No mesmo sentido a posição de ROGÉRIO GRECO, para quem:
“...deverá ser demonstrado que, com a prática da infração penal,
houve efetiva corrupção ou, pelo menos, a facilitação da corrupção do menor de 18 (dezoito) anos, pois, caso contrário, o fato deverá ser considerado atípico. Assim, imagine-se a hipótese em que um menor tenha participado do cometimento de uma infração penal levada a efeito por um 393
agente imputável e, logo após, arrepende-se do que fez e deixa de praticar
qualquer outro ato infracional, levando uma vida ‘normal’, de acordo com os padrões legais exigidos. Não se pode dizer, neste caso, que o agente tenha corrompido ou facilitado a corrupção do referido menor, razão pela qual devemos entender pelo afastamento da Lei nº 2.252/54.” (Curso de Direito Penal, Ed. Impetus, 5ª edição, 2008, pág. 543).
Embora a matéria não seja pacífica nos tribunais, o Colendo
Superior Tribunal de Justiça já decidiu:
RECURSO ESPECIAL. CRIMINAL. CORRUPÇÃO DE MENORES. CRIME
FORMAL, DE EVENTO. PRECEDÊNCIA DA CORRUPÇÃO. AFASTAMENTO DO TIPO PENAL.
1. Reconhecida a precedente corrupção do menor, não há falar em
caracterização do ilícito tipificado no artigo 1º da Lei 2.252/54, que é de natureza formal, da subespécie dos crimes de evento.
2. Recurso conhecido e improvido.
(STJ - Sexta Turma – Rel.: Ministro HAMILTON CARVALHIDO – REsp.
n° 116.877/DF, julgado em 03.10.02, DJ de 24.03.03, pág. 291).
PENAL. RECURSO ESPECIAL. ART. 1º, DA LEI N° 2.252/54
(CORRUPÇÃO DE MENORES). ABSOLVIÇÃO. CRIME DE PERIGO. ANTERIOR INOCÊNCIA MORAL DO MENOR. PRESUNÇÃO IURIS TANTUM. 394
I - O crime previsto no art. 1º da Lei n° 2.252/54 é de perigo, sendo
despicienda a demonstração de efetiva e posterior corrupção penal do menor.
II - No entanto, a anterior inocência moral do menor se presume
iuris tantum como pressuposto fático do tipo. Quem já foi corrompido não pode ser vítima do delito sob exame (Precedentes).

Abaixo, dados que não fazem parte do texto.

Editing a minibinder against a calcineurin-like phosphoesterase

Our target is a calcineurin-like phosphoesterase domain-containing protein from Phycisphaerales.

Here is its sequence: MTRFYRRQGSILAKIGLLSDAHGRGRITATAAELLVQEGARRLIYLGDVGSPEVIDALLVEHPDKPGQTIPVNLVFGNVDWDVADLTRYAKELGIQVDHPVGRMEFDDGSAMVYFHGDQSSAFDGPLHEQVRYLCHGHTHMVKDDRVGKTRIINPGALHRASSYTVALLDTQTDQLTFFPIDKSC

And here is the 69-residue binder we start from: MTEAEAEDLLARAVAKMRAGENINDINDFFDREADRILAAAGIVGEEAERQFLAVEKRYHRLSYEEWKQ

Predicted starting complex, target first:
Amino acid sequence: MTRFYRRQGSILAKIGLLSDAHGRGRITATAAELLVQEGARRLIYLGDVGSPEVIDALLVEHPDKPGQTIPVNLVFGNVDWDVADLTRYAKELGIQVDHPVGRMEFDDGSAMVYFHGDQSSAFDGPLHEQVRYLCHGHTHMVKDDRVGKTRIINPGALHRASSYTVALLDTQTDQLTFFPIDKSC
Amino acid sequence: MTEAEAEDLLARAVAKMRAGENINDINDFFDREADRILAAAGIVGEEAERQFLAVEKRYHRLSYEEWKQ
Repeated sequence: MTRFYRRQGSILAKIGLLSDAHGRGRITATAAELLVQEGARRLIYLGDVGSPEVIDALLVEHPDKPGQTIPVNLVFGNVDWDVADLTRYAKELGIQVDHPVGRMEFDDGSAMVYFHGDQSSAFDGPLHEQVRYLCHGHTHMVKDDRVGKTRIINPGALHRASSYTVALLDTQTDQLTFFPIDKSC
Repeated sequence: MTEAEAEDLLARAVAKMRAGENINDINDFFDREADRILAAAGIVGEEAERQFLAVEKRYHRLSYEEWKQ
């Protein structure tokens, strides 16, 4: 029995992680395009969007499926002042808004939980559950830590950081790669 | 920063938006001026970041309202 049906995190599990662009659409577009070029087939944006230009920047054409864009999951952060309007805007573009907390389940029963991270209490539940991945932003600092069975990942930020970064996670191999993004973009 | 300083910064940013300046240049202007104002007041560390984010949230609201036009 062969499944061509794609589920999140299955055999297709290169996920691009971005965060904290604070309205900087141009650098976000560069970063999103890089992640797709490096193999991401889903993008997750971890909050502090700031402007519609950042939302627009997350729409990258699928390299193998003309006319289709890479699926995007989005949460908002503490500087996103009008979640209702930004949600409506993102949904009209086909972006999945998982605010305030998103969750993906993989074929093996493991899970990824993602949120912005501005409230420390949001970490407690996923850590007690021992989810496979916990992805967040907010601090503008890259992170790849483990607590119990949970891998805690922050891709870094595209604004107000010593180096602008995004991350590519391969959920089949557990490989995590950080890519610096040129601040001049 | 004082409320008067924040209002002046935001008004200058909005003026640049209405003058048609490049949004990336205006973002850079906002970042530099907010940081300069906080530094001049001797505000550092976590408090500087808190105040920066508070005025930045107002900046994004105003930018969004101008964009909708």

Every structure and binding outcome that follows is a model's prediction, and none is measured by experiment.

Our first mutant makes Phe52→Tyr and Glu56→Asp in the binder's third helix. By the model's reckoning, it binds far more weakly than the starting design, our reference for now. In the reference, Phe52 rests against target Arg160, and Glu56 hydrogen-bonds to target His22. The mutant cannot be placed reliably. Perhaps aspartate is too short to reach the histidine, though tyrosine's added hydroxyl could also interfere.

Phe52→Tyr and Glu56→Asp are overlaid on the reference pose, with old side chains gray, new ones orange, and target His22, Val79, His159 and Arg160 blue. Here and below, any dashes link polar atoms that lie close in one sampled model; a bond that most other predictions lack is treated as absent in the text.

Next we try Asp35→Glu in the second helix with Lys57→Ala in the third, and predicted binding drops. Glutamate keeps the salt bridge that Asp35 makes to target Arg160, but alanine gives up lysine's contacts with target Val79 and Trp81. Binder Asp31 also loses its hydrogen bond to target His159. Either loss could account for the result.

III - In casu, restou cabalmente demonstrado, através de
documentos, conforme reconhecido tanto na sentença condenatória quanto no v. acórdão guerreado, que os menores que participaram da conduta delituosa já contavam com diversas passagens pelo Juízo da Infância e da Juventude pela prática de atos infracionais graves, inclusive com aplicação de várias medidas sócio-educativas.
IV - Comprovado que os menores já eram corrompidos, não se
verifica a prática do delito previsto no art. 1º da Lei n° 2.252/54.
Recurso desprovido.
(STJ – Quinta Turma – Rel.: Ministro FELIX FISCHER – REsp. n°
822.977/RJ, julgado em 12.09.06, DJ de 30.10.06, pág. 401).
À conta de tais considerações, mantém-se o acórdão.